Тем временем юные возлюбленные наконец-то смогли поцеловать друг друга, и герольды возвестили о начале антракта. С тяжелым шорохом опустился занавес, и зрители зашевелились, словно пробуждались от волшебного сна. Луш увидел, что прекрасная незнакомка что-то шепнула на ухо Торну и встала. Тот невозмутимо кивнул и в очередной раз стал читать программу, словно за время первого акта там могло появиться нечто интересное. Луш крякнул и тоже поднялся с кресла.
— Пойду-ка я, душа моя, прогуляюсь, отдам дань приличиям, — сказал он, — а ты пока кевеи попроси.
Гвель кивнула и хмуро поманила распорядителя. Бриллианты и пошитое по последней моде платье очаровательной спутницы декана привлекли всеобщее внимание, и зрители в основном смотрели на нее, а не на государыню. Гадкая, гадкая девка! Змея подколодная!
Луш спустился в зал приемов при театре, где все тотчас же дружно согнулись в поклонах, и, подхватив с подноса одного из кравчих бокал вина и коротко приветствуя знакомых, пошел по залу, высматривая среди зрителей свою чудесную незнакомку. Кто же она? Держится с осанкой и манерами дворянки, такое не подделать — достигается только воспитанием с детства, но тогда почему не была представлена ко двору? Луш терялся в догадках и в конце концов просто наткнулся на девушку со своей обычной неуклюжестью. Та кушала фруктовое мороженое, с мягкой улыбкой поглядывая по сторонам: видно было, что ей все здесь в диковинку, и она невероятно счастлива.
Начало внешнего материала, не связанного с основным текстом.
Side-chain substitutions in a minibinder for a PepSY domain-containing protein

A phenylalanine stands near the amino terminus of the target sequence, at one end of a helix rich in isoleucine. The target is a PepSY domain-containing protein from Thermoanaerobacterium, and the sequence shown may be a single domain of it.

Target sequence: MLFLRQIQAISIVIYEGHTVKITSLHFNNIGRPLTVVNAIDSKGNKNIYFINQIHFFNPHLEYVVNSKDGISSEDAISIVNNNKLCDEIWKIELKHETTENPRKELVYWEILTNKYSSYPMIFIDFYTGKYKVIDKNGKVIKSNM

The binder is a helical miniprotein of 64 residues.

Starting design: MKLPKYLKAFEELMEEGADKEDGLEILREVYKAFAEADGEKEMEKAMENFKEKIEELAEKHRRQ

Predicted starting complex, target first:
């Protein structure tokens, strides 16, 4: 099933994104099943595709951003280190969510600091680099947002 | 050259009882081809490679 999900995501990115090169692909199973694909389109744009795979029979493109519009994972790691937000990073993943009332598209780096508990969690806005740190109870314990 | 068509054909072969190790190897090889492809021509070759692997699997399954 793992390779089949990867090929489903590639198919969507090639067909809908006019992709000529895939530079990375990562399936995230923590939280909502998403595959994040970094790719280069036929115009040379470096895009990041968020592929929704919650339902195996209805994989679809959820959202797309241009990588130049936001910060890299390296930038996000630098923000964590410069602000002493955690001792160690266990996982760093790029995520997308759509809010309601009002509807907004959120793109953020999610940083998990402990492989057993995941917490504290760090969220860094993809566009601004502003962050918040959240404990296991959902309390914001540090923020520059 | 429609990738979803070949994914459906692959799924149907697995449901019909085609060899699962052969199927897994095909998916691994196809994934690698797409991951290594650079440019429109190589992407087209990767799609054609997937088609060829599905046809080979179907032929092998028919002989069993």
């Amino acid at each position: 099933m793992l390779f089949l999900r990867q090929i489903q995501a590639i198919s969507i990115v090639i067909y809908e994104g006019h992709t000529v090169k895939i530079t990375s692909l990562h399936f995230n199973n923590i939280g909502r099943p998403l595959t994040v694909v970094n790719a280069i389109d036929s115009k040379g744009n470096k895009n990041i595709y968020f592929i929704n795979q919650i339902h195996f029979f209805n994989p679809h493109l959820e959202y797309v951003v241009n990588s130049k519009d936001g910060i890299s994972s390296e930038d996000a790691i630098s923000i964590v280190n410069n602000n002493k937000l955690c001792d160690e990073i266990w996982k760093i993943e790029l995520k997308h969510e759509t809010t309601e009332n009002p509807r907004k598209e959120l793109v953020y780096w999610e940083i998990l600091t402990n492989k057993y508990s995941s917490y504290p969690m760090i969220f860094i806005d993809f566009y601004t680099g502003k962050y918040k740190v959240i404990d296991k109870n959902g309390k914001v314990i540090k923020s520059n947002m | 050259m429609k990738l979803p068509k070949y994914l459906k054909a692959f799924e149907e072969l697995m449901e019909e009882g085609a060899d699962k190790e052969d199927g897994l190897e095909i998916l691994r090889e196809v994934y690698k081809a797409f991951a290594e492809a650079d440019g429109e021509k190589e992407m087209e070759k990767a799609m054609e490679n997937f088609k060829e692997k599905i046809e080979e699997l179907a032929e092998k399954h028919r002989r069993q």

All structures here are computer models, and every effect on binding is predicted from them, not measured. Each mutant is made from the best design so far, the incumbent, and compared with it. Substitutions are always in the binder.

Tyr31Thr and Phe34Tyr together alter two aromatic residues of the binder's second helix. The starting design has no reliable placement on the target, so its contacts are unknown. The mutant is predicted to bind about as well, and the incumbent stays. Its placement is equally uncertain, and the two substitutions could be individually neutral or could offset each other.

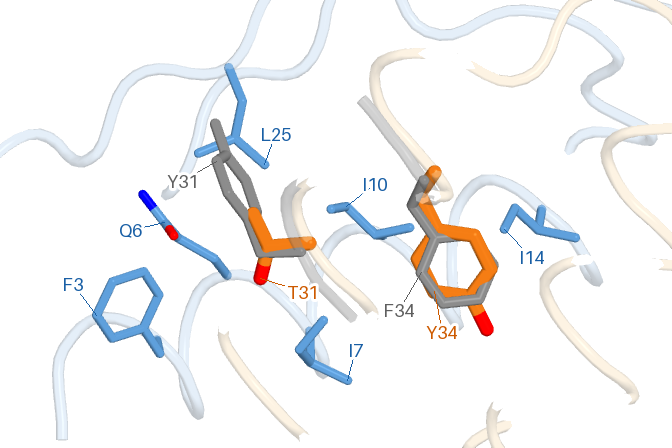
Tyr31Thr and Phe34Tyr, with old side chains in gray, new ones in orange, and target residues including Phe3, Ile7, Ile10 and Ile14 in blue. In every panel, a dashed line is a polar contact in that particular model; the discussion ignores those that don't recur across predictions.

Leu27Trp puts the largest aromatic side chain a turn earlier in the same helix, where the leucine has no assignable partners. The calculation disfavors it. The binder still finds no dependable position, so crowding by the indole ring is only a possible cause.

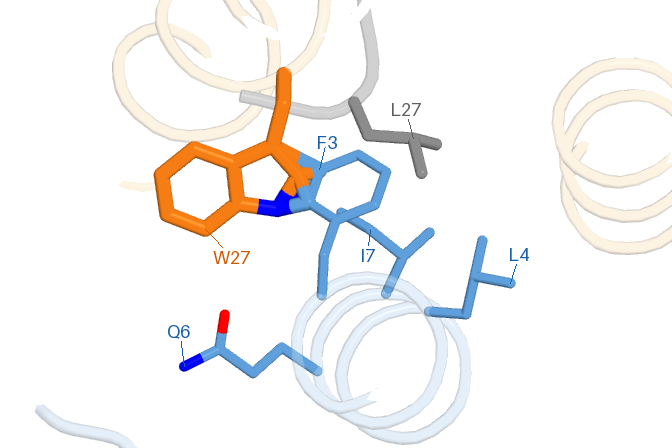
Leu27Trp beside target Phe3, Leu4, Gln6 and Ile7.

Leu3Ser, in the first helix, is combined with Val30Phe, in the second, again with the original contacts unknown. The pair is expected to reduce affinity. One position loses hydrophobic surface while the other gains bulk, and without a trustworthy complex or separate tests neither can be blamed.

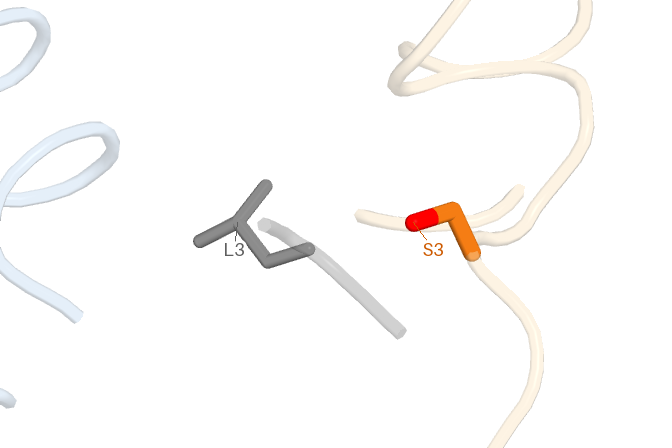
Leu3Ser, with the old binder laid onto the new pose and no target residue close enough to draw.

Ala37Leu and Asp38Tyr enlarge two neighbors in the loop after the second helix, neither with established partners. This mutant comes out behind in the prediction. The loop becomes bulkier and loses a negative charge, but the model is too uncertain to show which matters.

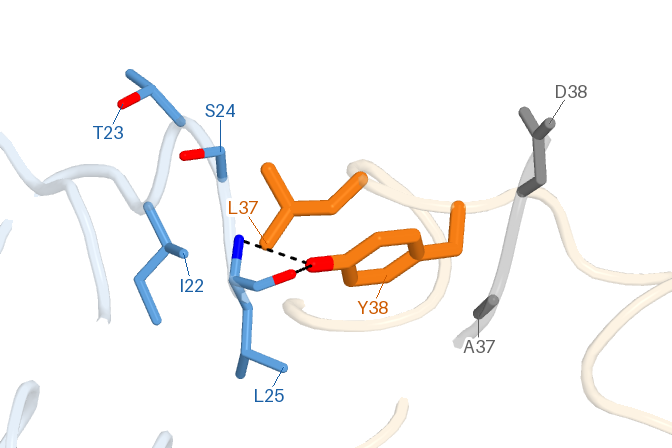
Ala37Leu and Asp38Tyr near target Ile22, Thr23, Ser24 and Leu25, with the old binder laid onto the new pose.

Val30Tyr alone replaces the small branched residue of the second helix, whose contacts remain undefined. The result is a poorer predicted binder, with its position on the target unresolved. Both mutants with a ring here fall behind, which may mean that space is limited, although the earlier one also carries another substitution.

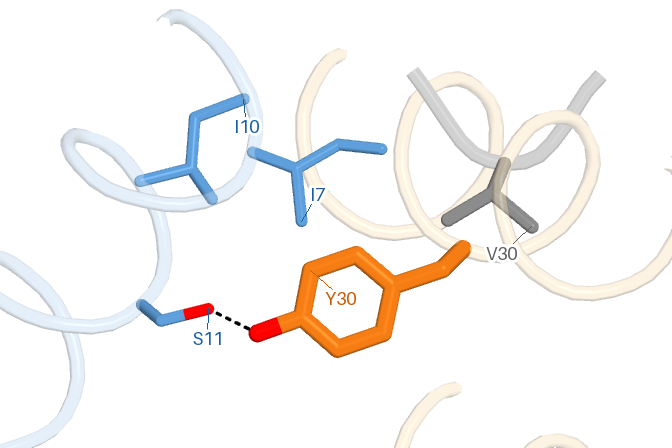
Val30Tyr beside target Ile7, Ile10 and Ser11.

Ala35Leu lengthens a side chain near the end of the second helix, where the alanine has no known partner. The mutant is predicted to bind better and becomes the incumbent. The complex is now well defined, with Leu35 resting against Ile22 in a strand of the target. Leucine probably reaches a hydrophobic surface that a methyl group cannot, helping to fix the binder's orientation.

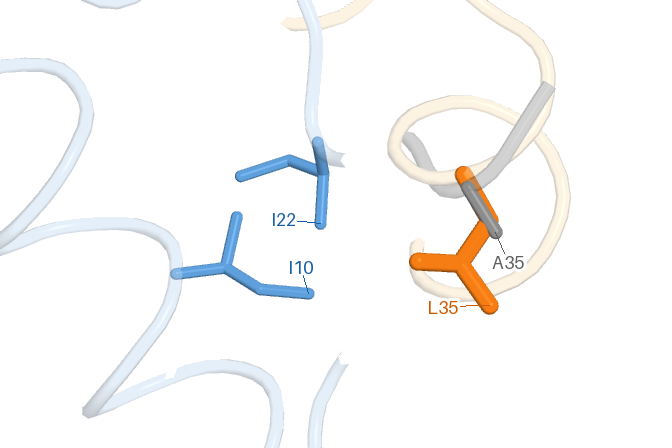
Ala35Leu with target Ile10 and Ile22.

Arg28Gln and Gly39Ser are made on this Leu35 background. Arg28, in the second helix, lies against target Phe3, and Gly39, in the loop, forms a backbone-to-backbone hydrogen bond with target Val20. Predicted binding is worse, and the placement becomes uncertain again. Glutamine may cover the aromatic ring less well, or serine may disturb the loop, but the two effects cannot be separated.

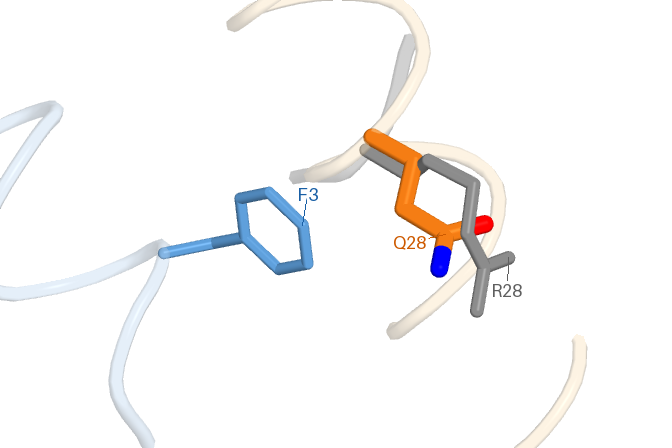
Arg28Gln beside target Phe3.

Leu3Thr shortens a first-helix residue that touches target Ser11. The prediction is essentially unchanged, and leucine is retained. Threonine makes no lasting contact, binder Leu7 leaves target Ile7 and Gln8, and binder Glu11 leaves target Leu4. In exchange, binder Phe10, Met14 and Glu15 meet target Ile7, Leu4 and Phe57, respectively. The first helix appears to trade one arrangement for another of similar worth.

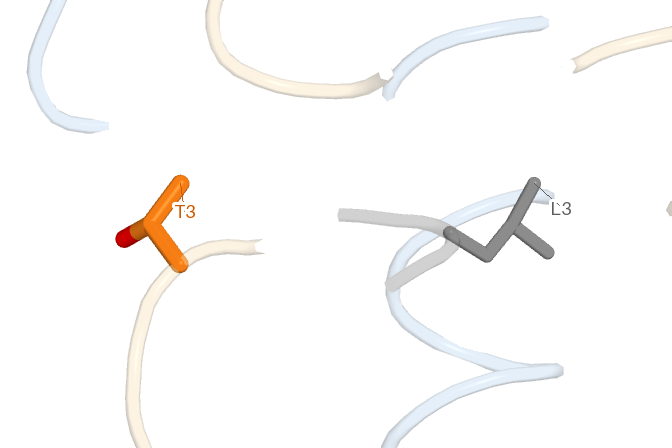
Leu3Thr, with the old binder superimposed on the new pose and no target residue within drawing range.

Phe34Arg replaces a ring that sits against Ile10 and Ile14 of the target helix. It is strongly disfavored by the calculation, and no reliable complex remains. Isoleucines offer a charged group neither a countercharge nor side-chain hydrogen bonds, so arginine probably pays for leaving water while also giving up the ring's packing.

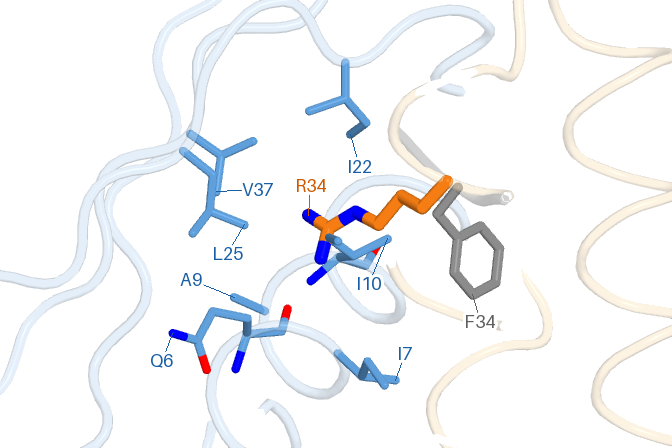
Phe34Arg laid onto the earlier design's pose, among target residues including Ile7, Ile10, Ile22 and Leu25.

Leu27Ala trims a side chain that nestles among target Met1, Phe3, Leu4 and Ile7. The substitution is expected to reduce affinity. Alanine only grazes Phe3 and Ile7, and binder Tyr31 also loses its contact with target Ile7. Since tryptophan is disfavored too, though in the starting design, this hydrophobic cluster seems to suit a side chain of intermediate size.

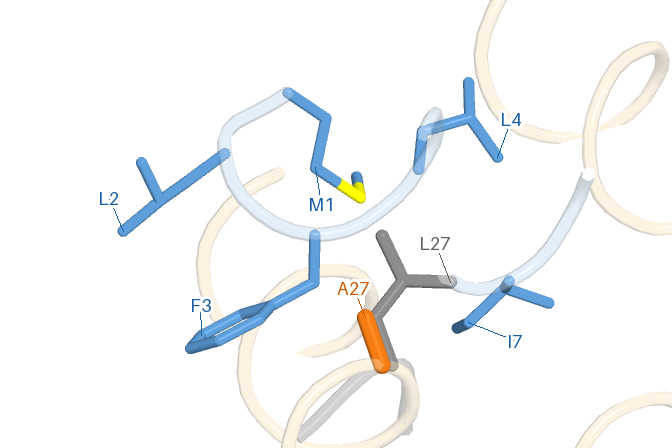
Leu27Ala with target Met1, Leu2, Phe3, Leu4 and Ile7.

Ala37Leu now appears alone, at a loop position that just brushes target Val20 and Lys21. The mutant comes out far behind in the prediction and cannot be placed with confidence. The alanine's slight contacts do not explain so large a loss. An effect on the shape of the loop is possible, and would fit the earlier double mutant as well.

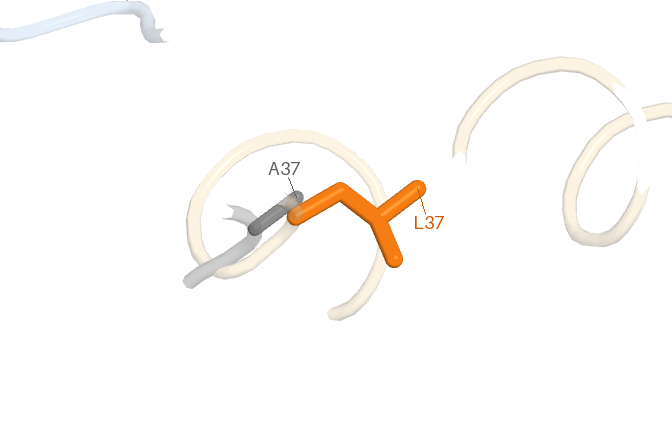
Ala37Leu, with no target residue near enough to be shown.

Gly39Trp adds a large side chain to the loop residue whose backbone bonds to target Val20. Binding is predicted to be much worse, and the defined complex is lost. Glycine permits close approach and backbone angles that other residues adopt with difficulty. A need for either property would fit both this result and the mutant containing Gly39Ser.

— Ах! — воскликнула красавица и тотчас же сделала реверанс. — Простите меня, пожалуйста, государь, я не нарочно.
Глаза у нее оказались удивительного цвета густого темного меда. И голос у нее был как мед — мягкий, бархатный, чарующий. Луш небрежно смахнул каплю мороженого, отлетевшую на его парадный камзол, и сказал:
— Это я виноват. Звезда поманила меня, и я кинулся к ней, не разбирая дороги.
Девушка улыбнулась снова и бесхитростно отступила в сторону.
— Сир, тогда я не вправе преграждать вам путь.
Какая же она славная, подумал Луш с тем умилением, которого за ним не водилось уже лет двадцать, и произнес:
— Вы, звезда моя, не только прекрасны, но и скромны. Как вас зовут? Почему я раньше не встречал вас во дворце?
— Софья Стер, ваше величество, — ответила девушка и сделала еще один реверанс, при виде которого у дворцового наставника изящных манер приключилось бы разлитие желчи от зависти. — А во дворце вы меня не встречали потому, что я сирота, и не имею права по бедности быть представленной ко двору.
— Бедность не порок, — Луш предложил Софье руку, и она покорно взяла его под локоть. Вдвоем они неторопливо побрели по залу, и зрители спектакля наверняка уже начали шептаться о том, что его величество нашел фаворитку, и это при молодой жене. — Какое-то варварство, надо будет исправить… Знаете, через две седмицы при дворе будет карнавал, и я настаиваю на своем желании вас увидеть. Вы любите танцы?
Софья пожала плечами.
— Не знаю, ваше величество. Мне не приходилось бывать на балах, — она смущенно вздохнула и опустила глаза. — Если его неусыпность не будет против, то я с удовольствием приду на праздник.
Ну конечно. Его неусыпность. Пусть сидит себе да пьянствует со своими ведьмами, его мнения вообще не спросят. А девушка-то истинное чудо. Дух небесный, ни больше, ни меньше.
Из зала донеслись призывные звуки труб, объявлявших о начале второй части спектакля. Софья вздрогнула и отняла руку.